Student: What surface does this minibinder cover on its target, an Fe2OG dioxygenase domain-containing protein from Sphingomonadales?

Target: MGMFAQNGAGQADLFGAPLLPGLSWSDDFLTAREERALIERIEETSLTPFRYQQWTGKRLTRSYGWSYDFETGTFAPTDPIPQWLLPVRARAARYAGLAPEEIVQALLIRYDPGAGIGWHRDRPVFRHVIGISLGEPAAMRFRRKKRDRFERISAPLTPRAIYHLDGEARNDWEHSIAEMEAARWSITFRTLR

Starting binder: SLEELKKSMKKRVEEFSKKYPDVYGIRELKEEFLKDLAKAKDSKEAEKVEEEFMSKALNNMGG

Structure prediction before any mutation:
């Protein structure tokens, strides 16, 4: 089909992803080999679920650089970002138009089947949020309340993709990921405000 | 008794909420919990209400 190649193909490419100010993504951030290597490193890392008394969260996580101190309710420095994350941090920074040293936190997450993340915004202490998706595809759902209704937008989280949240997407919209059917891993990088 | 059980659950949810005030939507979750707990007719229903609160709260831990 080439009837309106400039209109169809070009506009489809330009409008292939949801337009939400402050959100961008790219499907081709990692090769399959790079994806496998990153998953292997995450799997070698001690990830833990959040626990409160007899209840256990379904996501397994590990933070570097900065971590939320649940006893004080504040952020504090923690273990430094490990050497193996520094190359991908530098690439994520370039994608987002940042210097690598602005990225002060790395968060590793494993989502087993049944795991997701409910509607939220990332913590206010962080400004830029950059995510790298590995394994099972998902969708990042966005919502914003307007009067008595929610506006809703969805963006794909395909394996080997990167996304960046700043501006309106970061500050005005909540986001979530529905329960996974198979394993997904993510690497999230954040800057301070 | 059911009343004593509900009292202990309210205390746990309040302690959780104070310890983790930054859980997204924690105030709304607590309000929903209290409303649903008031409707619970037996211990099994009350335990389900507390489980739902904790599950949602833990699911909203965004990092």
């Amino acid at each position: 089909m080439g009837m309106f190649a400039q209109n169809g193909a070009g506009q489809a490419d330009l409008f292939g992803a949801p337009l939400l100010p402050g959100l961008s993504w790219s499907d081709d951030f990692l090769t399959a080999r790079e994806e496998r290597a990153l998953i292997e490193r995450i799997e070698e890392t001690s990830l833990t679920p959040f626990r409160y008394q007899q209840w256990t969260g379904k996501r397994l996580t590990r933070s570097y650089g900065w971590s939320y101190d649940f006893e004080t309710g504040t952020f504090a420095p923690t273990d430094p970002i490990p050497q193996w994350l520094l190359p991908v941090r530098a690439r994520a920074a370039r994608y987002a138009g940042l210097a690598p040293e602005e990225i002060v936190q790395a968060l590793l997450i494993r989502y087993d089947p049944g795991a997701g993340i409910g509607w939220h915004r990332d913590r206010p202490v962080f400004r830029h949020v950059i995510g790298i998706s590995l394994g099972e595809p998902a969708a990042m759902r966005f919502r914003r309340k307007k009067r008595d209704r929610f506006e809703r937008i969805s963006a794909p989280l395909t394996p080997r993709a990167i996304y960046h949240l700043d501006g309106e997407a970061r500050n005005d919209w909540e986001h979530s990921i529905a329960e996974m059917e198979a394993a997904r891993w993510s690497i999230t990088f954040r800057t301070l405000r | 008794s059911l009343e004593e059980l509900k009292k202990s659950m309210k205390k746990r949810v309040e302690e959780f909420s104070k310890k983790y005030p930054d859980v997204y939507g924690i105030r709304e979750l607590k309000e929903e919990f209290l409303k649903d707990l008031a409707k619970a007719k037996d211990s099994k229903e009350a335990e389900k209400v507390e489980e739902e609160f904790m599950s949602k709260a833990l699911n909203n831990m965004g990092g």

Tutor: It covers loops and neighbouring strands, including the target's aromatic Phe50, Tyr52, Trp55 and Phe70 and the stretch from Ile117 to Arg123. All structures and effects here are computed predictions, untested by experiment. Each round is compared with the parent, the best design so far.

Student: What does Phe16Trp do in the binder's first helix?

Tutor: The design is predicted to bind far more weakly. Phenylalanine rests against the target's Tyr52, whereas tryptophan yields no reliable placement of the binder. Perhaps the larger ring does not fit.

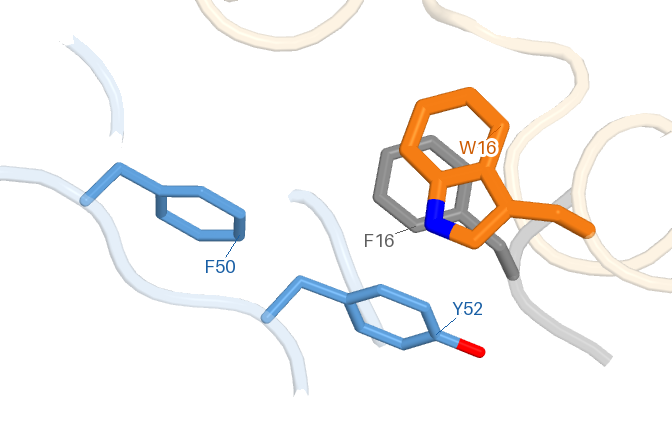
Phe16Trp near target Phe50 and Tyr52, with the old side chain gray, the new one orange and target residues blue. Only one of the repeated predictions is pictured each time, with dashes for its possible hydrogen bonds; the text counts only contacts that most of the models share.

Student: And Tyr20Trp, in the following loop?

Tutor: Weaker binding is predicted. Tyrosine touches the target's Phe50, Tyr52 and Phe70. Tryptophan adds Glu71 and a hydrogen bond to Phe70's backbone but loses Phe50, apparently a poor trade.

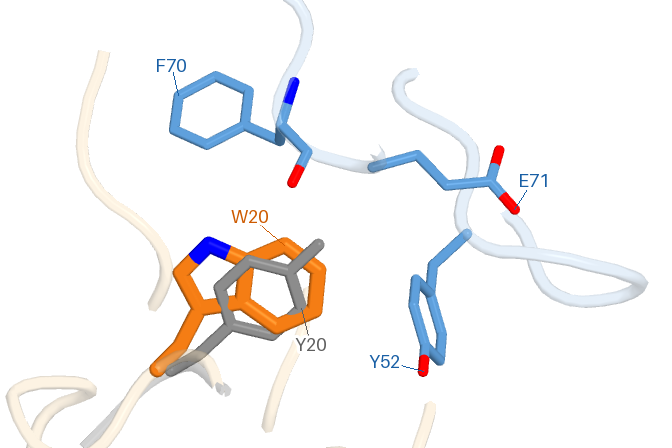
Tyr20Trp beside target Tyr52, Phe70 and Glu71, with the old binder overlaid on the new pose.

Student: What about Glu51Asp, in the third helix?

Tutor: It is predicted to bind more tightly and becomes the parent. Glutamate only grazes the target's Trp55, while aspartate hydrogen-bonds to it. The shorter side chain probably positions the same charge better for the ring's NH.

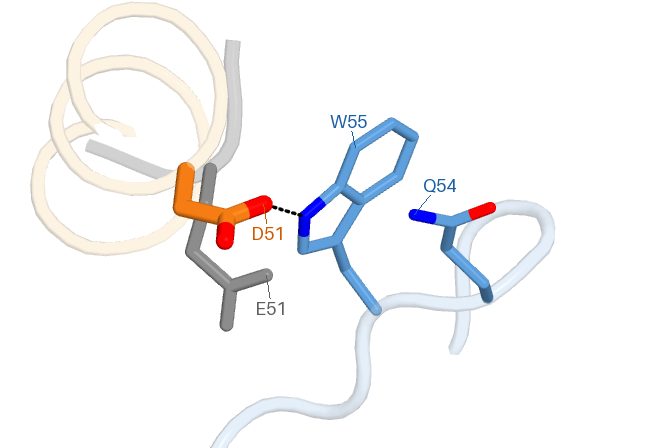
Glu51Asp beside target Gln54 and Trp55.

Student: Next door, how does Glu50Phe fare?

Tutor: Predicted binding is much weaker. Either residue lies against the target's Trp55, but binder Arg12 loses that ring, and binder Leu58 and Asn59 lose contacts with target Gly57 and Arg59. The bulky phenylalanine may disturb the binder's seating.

□ □ □ □ □

> **What to do**
In the listing above, locate the line containing "Student: And Tyr20Trp, in the following loop?" and the line containing "Tutor: Weaker binding". Transcribe those two lines and everything between them, exactly as written.

> **Response box**
Student: And Tyr20Trp, in the following loop?

Tutor: Weaker binding is predicted. Tyrosine touches the target's Phe50, Tyr52 and Phe70. Tryptophan adds Glu71 and a hydrogen bond to Phe70's backbone but loses Phe50, apparently a poor trade.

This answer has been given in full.